EXERCISE AIM: In the records below, tally every line containing "helical". Report only the total.

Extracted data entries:
Content starts

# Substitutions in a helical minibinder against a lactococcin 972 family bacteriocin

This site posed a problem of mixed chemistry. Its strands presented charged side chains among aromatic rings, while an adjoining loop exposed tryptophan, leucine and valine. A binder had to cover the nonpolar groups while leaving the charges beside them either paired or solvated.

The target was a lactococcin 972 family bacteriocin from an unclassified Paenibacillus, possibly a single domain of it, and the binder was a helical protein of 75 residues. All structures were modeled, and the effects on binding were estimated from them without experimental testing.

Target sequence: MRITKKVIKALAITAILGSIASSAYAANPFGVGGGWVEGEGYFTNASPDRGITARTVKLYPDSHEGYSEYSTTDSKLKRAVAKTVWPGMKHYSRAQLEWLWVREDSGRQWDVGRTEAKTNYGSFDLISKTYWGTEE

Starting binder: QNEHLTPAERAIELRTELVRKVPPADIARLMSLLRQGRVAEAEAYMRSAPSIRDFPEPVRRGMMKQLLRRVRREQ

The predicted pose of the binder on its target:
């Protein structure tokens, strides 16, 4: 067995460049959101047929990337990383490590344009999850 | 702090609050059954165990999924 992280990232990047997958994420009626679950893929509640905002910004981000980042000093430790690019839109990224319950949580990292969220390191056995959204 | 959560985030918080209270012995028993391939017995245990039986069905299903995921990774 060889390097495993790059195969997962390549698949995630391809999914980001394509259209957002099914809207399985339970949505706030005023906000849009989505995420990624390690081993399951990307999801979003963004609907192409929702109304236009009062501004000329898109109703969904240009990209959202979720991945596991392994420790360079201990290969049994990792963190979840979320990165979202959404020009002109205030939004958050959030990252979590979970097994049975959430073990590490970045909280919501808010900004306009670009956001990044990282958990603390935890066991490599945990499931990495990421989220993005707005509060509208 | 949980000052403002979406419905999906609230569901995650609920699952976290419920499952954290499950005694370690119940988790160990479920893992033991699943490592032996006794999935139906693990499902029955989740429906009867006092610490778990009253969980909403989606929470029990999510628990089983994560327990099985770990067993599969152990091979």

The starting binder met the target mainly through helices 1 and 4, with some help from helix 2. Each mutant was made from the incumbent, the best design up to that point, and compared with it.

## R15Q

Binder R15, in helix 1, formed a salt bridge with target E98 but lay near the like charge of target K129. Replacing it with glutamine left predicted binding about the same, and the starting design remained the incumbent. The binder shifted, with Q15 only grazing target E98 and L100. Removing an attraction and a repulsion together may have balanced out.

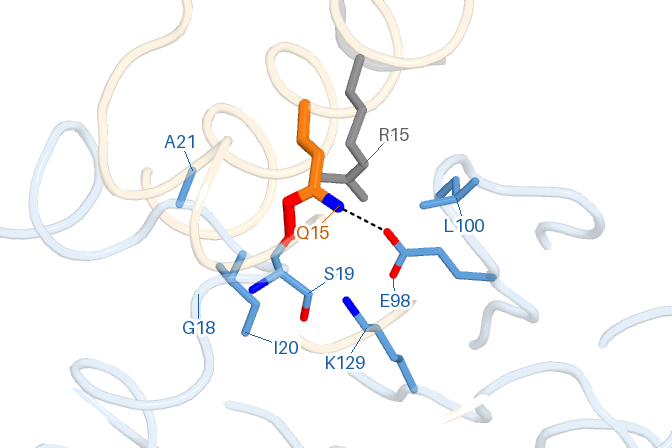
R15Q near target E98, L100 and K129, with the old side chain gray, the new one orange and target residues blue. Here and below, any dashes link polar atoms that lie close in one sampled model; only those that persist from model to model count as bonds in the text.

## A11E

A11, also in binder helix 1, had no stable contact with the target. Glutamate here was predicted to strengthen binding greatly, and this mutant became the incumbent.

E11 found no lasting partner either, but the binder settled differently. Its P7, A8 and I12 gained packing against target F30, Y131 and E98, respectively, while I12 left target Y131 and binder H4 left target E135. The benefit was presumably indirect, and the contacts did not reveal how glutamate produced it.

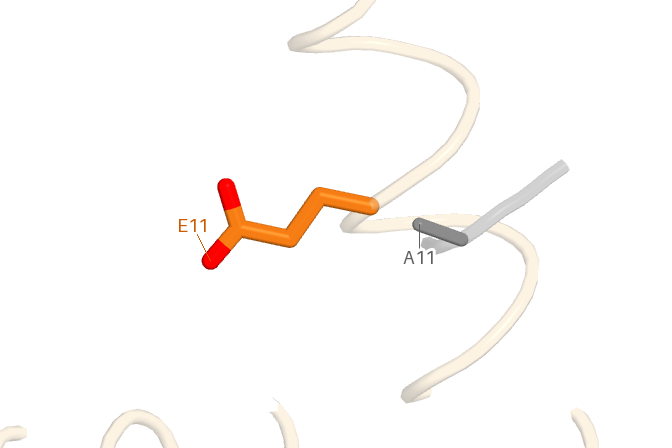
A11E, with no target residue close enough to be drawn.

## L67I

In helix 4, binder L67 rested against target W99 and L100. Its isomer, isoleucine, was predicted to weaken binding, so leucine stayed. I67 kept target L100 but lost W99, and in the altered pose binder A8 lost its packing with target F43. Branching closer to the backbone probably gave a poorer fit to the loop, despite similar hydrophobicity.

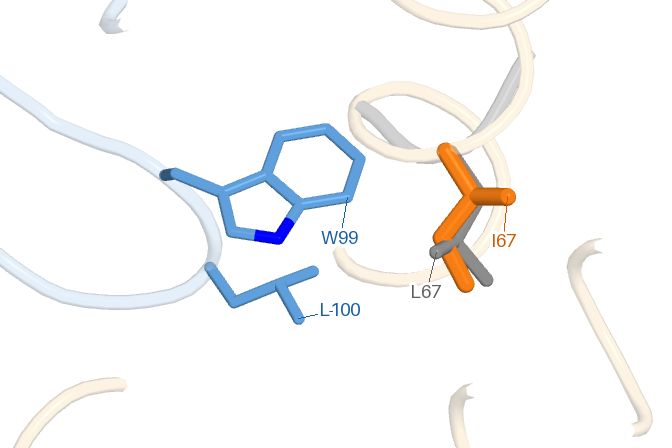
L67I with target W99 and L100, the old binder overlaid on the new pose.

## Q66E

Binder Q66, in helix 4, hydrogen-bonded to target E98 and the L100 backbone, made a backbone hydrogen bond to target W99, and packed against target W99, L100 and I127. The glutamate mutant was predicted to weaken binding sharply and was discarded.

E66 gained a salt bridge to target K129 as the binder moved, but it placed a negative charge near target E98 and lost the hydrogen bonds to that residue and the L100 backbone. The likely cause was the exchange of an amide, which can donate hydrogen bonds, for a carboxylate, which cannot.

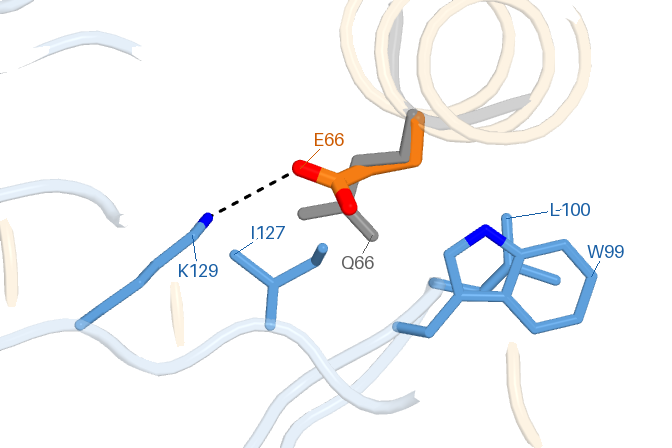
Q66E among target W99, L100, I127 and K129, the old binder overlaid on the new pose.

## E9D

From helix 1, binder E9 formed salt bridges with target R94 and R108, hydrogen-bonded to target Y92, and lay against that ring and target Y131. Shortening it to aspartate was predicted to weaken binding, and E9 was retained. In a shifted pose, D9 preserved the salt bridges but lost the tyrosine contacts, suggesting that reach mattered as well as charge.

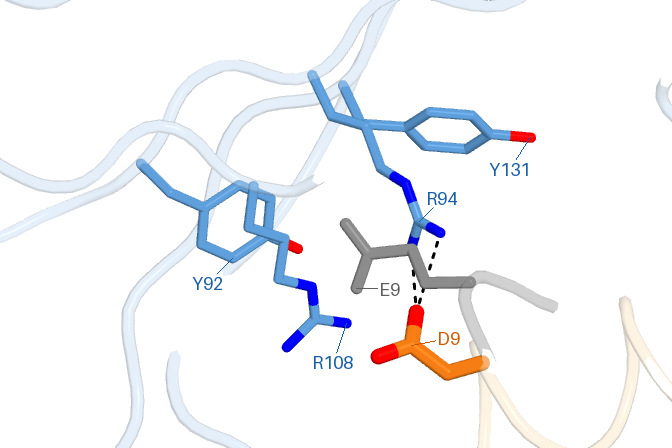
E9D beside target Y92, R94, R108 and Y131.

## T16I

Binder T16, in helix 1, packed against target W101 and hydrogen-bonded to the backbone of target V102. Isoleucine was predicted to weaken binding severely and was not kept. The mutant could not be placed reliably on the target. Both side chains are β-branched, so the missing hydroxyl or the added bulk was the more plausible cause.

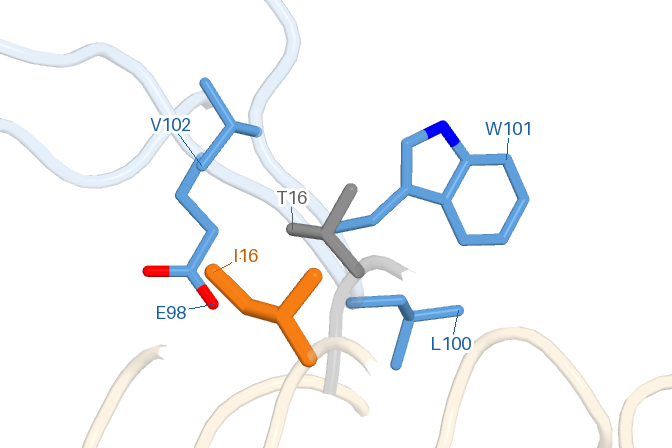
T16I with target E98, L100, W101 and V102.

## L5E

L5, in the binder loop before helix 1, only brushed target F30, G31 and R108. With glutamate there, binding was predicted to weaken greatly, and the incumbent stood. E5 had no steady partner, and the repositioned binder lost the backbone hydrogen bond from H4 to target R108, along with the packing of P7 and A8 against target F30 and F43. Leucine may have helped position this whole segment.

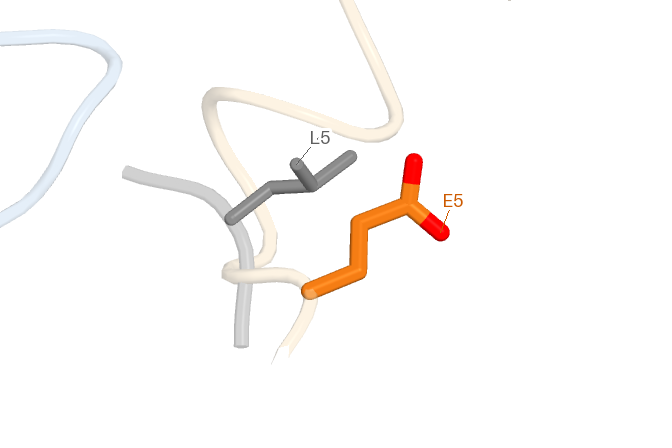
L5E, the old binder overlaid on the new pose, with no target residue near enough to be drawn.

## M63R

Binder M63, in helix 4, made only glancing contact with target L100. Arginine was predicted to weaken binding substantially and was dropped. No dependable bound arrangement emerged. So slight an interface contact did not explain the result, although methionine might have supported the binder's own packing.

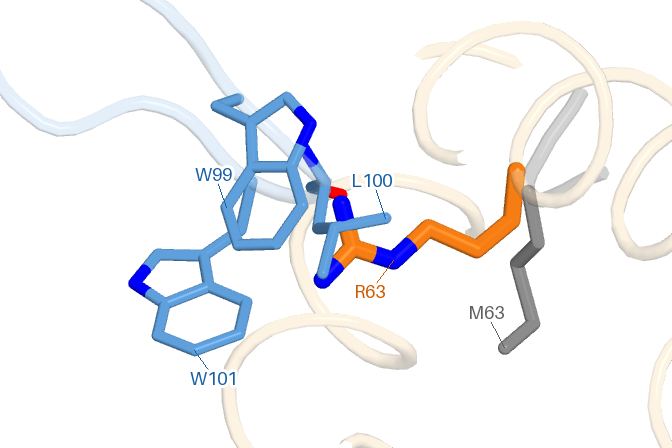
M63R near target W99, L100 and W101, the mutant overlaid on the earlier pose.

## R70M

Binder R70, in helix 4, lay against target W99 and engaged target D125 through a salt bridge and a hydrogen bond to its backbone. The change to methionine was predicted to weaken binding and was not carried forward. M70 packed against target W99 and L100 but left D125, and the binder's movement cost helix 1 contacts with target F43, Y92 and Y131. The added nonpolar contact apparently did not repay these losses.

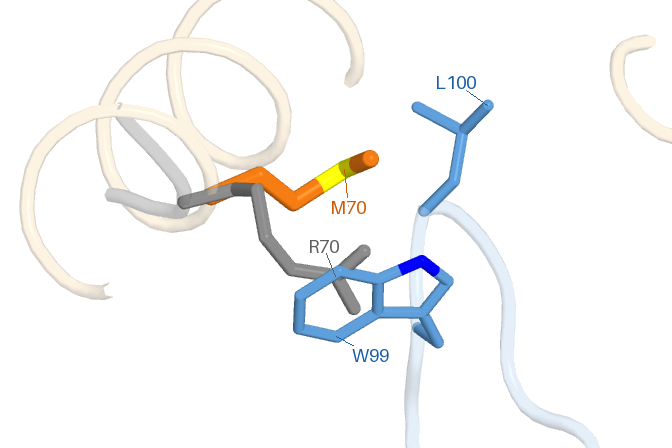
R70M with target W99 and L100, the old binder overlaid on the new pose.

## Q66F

Content ends

RESPONSE BELOW: 2